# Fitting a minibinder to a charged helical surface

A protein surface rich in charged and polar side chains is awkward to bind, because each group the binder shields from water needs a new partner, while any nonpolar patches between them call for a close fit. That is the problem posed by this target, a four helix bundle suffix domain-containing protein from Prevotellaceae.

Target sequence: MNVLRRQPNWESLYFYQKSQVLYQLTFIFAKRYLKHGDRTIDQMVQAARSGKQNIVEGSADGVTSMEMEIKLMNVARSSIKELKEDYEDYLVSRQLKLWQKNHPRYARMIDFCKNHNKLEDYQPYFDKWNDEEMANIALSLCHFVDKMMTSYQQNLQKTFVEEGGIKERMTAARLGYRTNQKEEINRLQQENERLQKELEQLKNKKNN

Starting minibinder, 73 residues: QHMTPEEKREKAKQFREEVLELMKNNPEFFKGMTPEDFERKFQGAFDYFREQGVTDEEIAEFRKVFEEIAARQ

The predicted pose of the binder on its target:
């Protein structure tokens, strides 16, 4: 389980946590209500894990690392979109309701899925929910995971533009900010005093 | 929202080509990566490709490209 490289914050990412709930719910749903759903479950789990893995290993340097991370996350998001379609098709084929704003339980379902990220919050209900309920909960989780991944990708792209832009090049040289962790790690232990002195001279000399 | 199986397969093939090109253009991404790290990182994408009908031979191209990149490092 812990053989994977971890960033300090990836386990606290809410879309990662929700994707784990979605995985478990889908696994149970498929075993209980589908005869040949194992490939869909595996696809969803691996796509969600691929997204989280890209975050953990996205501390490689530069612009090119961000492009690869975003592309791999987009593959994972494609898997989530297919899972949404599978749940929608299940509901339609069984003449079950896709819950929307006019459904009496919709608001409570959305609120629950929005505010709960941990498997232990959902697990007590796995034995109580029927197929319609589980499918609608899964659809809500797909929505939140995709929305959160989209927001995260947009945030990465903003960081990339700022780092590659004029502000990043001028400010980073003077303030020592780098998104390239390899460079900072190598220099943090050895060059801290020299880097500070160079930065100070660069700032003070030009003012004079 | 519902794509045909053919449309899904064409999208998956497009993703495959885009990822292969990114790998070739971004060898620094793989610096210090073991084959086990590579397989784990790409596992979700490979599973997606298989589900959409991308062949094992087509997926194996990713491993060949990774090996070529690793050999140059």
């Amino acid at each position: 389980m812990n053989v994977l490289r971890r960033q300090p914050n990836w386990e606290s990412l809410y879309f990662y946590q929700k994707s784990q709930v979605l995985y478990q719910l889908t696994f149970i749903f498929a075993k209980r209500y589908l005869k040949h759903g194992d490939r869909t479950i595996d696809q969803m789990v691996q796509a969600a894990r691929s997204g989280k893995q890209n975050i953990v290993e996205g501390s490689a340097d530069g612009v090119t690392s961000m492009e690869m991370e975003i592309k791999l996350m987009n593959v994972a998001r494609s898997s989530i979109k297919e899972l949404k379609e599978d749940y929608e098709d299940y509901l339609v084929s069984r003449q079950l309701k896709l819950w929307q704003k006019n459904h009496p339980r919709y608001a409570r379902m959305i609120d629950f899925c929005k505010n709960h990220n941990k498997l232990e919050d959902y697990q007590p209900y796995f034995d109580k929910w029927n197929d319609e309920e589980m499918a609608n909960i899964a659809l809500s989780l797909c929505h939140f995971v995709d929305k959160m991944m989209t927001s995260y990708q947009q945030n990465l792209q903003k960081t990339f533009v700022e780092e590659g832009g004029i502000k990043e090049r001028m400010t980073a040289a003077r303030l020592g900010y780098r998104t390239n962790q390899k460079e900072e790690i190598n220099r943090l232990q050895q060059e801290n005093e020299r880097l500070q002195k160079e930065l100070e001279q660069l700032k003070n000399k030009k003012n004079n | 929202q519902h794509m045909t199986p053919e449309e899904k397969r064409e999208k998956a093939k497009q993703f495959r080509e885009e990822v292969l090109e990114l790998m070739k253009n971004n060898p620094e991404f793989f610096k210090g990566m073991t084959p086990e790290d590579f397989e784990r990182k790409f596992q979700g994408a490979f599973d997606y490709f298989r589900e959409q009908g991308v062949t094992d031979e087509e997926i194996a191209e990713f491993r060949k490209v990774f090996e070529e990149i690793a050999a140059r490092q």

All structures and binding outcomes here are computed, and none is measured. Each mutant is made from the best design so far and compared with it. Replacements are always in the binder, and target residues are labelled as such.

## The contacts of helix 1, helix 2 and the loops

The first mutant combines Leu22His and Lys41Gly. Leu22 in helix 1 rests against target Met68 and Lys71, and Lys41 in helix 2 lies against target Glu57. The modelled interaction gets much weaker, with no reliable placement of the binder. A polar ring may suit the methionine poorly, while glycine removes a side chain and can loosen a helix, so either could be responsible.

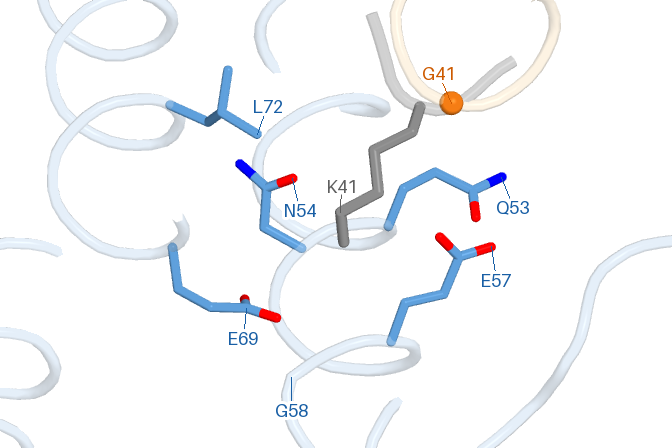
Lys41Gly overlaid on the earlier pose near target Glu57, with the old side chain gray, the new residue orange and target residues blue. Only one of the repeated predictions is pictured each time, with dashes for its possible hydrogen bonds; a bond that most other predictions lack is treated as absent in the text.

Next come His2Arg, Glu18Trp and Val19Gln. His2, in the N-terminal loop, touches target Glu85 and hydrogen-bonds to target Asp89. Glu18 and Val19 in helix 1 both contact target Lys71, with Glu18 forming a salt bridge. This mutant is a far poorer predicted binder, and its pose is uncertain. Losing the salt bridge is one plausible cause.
...
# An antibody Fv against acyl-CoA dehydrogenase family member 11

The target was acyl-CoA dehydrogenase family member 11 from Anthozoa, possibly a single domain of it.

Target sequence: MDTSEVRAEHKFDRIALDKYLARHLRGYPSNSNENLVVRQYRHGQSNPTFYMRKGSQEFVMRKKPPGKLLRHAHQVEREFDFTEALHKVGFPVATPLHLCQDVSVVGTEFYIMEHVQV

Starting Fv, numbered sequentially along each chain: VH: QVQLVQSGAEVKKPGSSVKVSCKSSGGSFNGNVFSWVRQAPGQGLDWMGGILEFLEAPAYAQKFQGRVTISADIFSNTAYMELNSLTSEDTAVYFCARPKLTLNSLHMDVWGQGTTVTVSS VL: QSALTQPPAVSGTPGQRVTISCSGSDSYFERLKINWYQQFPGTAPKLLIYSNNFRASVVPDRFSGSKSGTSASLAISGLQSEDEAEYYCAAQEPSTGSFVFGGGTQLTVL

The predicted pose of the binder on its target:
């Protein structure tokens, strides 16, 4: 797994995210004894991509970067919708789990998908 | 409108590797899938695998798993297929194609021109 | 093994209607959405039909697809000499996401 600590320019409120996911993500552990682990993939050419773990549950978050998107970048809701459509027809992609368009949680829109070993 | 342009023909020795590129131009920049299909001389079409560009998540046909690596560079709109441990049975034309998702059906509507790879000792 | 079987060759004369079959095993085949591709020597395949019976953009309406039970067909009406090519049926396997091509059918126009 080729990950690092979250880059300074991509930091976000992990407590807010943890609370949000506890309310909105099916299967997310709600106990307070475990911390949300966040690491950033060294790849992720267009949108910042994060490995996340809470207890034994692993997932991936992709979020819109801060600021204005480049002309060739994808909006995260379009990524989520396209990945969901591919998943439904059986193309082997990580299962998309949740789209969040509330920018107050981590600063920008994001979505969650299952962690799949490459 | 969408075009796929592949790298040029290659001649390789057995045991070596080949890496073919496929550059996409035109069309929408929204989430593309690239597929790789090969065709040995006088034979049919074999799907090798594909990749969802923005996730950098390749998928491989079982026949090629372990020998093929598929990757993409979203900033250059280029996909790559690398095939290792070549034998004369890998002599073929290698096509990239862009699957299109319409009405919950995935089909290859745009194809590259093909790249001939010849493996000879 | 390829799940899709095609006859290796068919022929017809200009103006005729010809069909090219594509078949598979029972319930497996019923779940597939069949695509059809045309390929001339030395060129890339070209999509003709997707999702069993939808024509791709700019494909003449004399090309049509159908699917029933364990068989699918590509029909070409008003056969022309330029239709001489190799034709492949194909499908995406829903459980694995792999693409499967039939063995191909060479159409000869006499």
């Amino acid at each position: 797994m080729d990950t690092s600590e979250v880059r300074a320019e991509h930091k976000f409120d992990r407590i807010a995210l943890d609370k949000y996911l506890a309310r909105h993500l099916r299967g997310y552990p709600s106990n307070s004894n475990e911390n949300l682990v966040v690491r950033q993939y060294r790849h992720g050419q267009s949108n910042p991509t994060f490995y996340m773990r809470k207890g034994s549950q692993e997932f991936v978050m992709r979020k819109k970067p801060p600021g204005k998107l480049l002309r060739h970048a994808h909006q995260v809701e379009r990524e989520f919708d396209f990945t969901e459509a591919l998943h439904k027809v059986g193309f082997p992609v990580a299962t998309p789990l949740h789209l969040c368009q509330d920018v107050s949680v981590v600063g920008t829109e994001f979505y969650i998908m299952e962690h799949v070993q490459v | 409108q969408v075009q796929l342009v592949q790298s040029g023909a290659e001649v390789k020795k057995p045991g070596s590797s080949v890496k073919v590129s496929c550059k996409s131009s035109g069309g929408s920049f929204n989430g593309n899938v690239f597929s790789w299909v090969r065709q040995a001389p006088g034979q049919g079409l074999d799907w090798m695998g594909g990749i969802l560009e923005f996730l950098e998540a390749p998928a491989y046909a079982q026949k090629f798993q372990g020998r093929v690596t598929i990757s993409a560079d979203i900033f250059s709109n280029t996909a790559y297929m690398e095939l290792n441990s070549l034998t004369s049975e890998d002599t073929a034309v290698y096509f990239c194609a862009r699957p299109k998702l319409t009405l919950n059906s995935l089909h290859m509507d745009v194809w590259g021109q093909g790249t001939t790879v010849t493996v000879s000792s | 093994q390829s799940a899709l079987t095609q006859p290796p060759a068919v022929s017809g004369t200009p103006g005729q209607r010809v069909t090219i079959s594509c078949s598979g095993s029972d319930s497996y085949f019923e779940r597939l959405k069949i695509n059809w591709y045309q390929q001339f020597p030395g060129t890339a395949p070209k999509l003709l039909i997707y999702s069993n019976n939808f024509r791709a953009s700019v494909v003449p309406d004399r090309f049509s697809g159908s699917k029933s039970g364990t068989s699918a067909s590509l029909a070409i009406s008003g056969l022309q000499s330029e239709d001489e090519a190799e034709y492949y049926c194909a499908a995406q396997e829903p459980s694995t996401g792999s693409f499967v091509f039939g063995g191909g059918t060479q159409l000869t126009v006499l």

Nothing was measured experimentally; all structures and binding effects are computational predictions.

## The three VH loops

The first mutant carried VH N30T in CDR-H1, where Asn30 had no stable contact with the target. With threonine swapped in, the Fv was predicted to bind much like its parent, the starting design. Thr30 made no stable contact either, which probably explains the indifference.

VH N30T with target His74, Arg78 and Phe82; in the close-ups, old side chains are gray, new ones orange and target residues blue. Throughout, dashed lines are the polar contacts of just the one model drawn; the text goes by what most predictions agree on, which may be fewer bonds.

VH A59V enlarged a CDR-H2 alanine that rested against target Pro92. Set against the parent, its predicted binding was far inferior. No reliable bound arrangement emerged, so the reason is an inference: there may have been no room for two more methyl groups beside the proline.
==
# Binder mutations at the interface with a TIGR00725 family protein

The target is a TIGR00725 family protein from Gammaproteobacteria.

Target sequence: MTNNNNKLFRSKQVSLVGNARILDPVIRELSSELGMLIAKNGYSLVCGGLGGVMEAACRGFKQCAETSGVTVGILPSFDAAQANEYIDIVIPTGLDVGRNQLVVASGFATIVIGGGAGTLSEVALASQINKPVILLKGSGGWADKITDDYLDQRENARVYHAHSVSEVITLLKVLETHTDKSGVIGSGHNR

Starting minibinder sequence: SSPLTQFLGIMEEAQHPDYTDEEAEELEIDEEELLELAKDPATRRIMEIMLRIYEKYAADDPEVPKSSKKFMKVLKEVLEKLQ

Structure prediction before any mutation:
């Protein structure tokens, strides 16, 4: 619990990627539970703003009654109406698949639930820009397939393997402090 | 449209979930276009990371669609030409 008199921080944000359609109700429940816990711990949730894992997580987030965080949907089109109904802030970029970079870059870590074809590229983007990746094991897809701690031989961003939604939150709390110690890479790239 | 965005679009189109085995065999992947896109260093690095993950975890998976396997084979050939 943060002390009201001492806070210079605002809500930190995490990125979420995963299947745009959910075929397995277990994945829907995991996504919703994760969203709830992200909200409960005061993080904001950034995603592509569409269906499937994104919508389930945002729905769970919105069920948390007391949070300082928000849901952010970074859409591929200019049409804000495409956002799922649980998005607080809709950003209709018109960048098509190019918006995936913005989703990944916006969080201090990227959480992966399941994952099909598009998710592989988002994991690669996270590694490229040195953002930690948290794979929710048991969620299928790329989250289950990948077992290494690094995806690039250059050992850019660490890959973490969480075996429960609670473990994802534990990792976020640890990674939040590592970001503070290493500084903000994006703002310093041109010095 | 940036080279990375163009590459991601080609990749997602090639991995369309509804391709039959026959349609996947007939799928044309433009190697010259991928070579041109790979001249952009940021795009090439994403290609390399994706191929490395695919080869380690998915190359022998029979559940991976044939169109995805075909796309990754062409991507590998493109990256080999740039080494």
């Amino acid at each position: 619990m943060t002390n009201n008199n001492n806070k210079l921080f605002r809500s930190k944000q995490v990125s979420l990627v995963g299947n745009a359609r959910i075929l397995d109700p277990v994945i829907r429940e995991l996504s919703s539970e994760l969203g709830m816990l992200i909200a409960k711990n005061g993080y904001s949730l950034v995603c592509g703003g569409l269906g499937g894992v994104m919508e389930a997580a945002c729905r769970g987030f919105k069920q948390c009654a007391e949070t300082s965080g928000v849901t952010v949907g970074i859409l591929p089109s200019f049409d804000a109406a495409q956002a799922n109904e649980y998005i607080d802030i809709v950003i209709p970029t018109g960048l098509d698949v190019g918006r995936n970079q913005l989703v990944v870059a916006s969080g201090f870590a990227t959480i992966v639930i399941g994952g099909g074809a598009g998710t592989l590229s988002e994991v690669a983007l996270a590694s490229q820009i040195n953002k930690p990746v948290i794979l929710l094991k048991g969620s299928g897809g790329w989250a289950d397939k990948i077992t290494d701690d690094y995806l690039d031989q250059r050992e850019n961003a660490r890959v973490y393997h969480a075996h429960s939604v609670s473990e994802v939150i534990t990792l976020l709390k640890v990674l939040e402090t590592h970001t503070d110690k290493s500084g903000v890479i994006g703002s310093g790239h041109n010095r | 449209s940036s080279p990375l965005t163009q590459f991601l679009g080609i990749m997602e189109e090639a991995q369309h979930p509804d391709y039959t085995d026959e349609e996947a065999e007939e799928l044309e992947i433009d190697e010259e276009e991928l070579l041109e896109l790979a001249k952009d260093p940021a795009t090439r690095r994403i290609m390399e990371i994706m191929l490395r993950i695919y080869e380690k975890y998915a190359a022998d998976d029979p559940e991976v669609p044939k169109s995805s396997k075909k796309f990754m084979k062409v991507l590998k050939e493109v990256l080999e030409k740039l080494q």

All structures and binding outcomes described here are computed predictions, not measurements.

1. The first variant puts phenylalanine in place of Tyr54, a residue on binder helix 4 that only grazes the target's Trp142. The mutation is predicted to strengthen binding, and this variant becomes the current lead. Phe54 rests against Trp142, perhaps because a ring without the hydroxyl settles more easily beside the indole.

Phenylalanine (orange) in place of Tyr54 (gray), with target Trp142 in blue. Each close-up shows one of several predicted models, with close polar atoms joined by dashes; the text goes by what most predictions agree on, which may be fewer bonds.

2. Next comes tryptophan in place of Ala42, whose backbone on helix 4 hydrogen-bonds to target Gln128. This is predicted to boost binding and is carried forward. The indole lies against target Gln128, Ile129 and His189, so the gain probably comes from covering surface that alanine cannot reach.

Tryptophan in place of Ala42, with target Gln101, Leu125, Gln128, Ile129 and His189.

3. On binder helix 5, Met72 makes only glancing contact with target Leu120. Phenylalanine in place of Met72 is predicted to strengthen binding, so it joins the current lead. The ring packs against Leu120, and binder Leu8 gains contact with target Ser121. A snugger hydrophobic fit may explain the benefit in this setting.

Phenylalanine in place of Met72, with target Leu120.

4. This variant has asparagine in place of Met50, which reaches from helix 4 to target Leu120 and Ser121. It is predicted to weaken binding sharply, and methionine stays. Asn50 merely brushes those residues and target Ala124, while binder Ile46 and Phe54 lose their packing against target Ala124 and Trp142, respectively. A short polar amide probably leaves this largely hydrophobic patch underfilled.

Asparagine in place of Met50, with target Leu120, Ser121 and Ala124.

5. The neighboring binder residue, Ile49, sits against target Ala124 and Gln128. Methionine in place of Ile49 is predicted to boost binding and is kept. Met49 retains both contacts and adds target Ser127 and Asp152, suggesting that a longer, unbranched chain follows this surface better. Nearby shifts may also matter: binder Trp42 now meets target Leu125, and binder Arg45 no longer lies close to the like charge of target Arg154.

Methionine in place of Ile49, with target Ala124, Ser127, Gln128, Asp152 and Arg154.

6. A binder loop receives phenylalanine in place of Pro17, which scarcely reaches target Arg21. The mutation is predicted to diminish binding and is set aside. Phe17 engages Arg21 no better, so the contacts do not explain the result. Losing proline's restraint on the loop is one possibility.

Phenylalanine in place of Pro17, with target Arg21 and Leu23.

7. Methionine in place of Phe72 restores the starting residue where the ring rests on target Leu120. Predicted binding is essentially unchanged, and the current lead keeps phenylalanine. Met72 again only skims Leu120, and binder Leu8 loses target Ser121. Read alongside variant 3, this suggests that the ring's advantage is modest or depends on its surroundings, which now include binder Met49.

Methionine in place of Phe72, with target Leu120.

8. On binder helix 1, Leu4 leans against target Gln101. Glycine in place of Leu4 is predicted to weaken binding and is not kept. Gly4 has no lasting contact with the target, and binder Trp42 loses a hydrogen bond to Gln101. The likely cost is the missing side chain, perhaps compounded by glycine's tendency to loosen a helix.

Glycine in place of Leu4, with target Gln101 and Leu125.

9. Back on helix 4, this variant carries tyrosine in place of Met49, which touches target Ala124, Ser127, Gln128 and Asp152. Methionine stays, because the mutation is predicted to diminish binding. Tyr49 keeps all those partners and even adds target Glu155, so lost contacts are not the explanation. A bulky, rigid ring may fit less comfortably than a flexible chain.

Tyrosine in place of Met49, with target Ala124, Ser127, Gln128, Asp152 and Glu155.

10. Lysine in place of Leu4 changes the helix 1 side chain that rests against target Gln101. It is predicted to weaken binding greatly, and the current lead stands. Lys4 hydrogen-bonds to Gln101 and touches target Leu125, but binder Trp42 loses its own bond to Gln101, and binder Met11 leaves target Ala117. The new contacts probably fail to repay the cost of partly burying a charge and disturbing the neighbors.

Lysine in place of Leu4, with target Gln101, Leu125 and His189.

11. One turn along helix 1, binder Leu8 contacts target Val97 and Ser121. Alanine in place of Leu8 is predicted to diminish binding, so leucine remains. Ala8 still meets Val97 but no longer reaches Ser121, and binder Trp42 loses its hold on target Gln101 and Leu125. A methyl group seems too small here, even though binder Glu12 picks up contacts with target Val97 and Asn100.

Task → Search the data for the string "made" and copy out every line where it is found.

Exercise response →
All structures and binding outcomes here are computed, and none is measured. Each mutant is made from the best design so far and compared with it. Replacements are always in the binder, and target residues are labelled as such.
The first mutant carried VH N30T in CDR-H1, where Asn30 had no stable contact with the target. With threonine swapped in, the Fv was predicted to bind much like its parent, the starting design. Thr30 made no stable contact either, which probably explains the indifference.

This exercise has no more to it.